SAMHD1 is a dNTP triphosphohydrolase (dNTPase) that impairs retroviral replication in a subset of non-cycling immune cells. Here we show that SAMHD1 is a redox-sensitive enzyme and identify three redox-active cysteines within the protein: C341, C350, and C522. The three cysteines reside near one another and the allosteric nucleotide binding site. Mutations C341S and C522S abolish the ability of SAMHD1 to restrict HIV replication, whereas the C350S mutant remains restriction competent. The C522S mutation makes the protein resistant to inhibition by hydrogen peroxide but has no effect on the tetramerization-dependent dNTPase activity of SAMHD1 in vitro or on the ability of SAMHD1 to deplete cellular dNTPs. Our results reveal that enzymatic activation of SAMHD1 via nucleotide-dependent tetramerization is not sufficient for the establishment of the antiviral state and that retroviral restriction depends on the ability of the protein to undergo redox transformations.

Effects of T592 phosphomimetic mutations on tetramer stability and dNTPase activity of SAMHD1 can not explain the retroviral restriction defect.

SAMHD1, a dNTP triphosphohydrolase, contributes to interferon signaling and restriction of retroviral replication.
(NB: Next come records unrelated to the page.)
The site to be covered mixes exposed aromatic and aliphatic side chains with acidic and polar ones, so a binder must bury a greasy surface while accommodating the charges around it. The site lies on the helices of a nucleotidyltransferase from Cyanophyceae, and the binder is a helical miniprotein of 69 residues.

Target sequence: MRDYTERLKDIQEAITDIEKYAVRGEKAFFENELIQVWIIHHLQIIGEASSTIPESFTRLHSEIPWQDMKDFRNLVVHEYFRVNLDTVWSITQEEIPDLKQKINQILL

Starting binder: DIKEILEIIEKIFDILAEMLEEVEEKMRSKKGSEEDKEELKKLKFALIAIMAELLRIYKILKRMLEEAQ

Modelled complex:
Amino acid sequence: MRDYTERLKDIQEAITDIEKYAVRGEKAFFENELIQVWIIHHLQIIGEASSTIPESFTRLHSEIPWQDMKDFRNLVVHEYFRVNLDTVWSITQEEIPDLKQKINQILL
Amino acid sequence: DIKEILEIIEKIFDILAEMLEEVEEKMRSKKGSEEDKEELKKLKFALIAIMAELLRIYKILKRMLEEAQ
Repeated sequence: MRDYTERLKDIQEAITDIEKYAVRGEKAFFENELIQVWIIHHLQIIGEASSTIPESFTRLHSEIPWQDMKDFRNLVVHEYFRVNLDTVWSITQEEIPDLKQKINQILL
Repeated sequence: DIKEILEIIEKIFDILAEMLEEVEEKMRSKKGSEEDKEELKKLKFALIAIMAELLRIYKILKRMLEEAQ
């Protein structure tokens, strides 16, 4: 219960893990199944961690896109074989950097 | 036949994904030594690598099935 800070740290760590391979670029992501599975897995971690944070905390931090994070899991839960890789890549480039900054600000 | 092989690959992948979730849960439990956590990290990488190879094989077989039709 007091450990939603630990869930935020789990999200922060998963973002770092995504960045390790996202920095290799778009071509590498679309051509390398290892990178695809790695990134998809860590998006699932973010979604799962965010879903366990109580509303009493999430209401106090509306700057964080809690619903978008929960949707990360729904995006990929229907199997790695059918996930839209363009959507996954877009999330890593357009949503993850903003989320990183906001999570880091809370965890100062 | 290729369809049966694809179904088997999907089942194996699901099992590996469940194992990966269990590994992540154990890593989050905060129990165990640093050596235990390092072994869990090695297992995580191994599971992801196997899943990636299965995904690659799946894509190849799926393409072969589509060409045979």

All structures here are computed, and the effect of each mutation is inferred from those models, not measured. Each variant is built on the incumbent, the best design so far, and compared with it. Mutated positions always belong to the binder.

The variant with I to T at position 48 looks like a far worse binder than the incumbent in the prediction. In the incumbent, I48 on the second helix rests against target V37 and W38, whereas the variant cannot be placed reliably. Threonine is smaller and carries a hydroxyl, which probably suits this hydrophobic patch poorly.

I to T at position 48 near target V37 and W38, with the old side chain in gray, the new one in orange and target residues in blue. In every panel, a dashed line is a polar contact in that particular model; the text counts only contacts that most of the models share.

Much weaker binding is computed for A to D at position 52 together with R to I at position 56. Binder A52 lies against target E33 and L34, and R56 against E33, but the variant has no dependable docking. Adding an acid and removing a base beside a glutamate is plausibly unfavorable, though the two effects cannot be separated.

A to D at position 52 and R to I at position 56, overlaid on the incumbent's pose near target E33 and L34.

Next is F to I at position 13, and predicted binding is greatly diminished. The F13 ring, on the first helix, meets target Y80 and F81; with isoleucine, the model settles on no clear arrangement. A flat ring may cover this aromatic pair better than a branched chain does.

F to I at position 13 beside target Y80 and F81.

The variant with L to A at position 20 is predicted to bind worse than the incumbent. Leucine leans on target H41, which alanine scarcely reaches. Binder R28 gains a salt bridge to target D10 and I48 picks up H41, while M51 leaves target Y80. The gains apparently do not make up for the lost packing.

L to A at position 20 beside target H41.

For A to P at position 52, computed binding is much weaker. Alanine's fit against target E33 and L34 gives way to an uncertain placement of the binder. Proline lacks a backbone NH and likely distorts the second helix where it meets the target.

SAMHD1-mediated retroviral restriction is thought to result from the depletion of cellular dNTP pools, but it remains controversial whether the dNTPase activity of SAMHD1 is sufficient for restriction. The restriction ability of SAMHD1 is regulated in cells by phosphorylation on T592. Phosphomimetic mutations of T592 are not restriction competent, but appear intact in their ability to deplete cellular dNTPs. Here we use analytical ultracentrifugation, fluorescence polarization and NMR-based enzymatic assays to investigate the impact of phosphomimetic mutations on SAMHD1 tetramerization and dNTPase activity in vitro. We find that phosphomimetic mutations affect kinetics of tetramer assembly and disassembly, but their effects on tetramerization equilibrium and dNTPase activity are insignificant. In contrast, the Y146S/Y154S dimerization-defective mutant displays a severe dNTPase defect in vitro, but is indistinguishable from WT in its ability to deplete cellular dNTP pools and to restrict HIV replication. Our data suggest that the effect of T592 phosphorylation on SAMHD1 tetramerization is not likely to explain the retroviral restriction defect, and we hypothesize that enzymatic activity of SAMHD1 is subject to additional cellular regulatory mechanisms that have not yet been recapitulated in vitro.